學聯或缺席今年六四晚會,浸大學生會成員解釋:「建設民主中國,呢個唔應該係我哋香港人嘅責任,香港人嘅責任只有一個,就係保住香港」,云云。
這犯了兩個錯誤。
首先,是中了陳雲一路極端本土派所散播的咒,以為六四僅僅是別人的事。事實上,26年來,香港人之所以持之以恆,依然懷有傷感,除了因為守望正義,更是由於這是一件極之本土的事。
8964根本是百萬港人的一次民主洗禮。那年春夏,連跑馬地也破天荒成了民主集會地,人們不再只做馬照跑、舞照跳的經濟動物,而是從心坎裏多了份民主意識。
縱然後來坦克車將之暴力輾碎。當時,這一政治創傷,一定程度的造成了犬儒、冷漠、移民,但同一時間,也有很多人沒有給挫折打垮,並懂得了人間正義和自由民主的真諦,走上不一樣的路。

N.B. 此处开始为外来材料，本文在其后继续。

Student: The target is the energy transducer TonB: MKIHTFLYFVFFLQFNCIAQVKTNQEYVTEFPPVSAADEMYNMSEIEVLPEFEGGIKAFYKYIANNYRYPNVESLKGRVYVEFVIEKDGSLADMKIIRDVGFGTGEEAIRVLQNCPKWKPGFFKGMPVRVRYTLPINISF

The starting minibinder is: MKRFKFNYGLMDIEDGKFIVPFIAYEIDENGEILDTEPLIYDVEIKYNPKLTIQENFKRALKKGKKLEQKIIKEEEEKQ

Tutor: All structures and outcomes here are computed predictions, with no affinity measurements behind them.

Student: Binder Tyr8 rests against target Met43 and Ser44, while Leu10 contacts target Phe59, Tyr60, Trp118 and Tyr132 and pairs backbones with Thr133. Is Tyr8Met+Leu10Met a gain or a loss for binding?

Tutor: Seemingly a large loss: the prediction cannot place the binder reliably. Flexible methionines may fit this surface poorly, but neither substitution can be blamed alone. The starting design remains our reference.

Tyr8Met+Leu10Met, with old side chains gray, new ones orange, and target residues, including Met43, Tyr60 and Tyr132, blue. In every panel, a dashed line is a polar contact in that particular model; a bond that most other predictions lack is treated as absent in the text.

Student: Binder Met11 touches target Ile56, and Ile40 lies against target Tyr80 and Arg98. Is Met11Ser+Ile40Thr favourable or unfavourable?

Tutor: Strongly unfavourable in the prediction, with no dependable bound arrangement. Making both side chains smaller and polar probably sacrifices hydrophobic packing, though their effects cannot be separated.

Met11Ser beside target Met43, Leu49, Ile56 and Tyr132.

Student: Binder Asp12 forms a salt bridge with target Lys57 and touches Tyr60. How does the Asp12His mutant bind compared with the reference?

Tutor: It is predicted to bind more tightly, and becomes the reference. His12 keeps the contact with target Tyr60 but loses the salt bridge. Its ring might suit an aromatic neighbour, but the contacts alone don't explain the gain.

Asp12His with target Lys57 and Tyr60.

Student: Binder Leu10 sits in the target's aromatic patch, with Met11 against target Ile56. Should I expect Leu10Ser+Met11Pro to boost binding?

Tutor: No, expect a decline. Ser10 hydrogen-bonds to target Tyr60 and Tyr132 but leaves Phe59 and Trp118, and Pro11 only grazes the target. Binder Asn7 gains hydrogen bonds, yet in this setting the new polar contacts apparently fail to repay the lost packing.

後者影響了之後的社會發展,並孕育出香港崇尚自由民主反專制的氛圍氣息,1990年代滲入大眾傳媒、文化領域、以至各式公民社會運動之中,造就了之後的人間世。
由此可見,極端本土派之所以是極端,乃因為他們的所謂本土,具強烈排斥性,且時常跟過去徹底割離,可謂抽象離地。
此外,將關心中國和保住香港,視為相互排斥的事情,其實也是偽命題。因為,一個人對某些東西或深厚關係負有特殊義務(例如友誼、愛情、親情,或社區、城市或本土),這並不必然跟其他更普遍的追求相衝突。出席六四集會,就不能保住香港?什麼時候開始,香港人的自我理解,收縮至所謂「責任只有一個」(即保住香港)?這豈不像是說,假如你星期日去了國際救援組織當義工,那就形同背離了香港人的責任?
現在看來,真正的危險不是來自一種願意出席六四晚會的本土認同,而是倒過來,當本土主義變得過分進逼和狂熱,否定自己歷史之餘,並輕率地把更為普世的追求排除在外,視為非此即彼,甚至對立,大家就更須小心。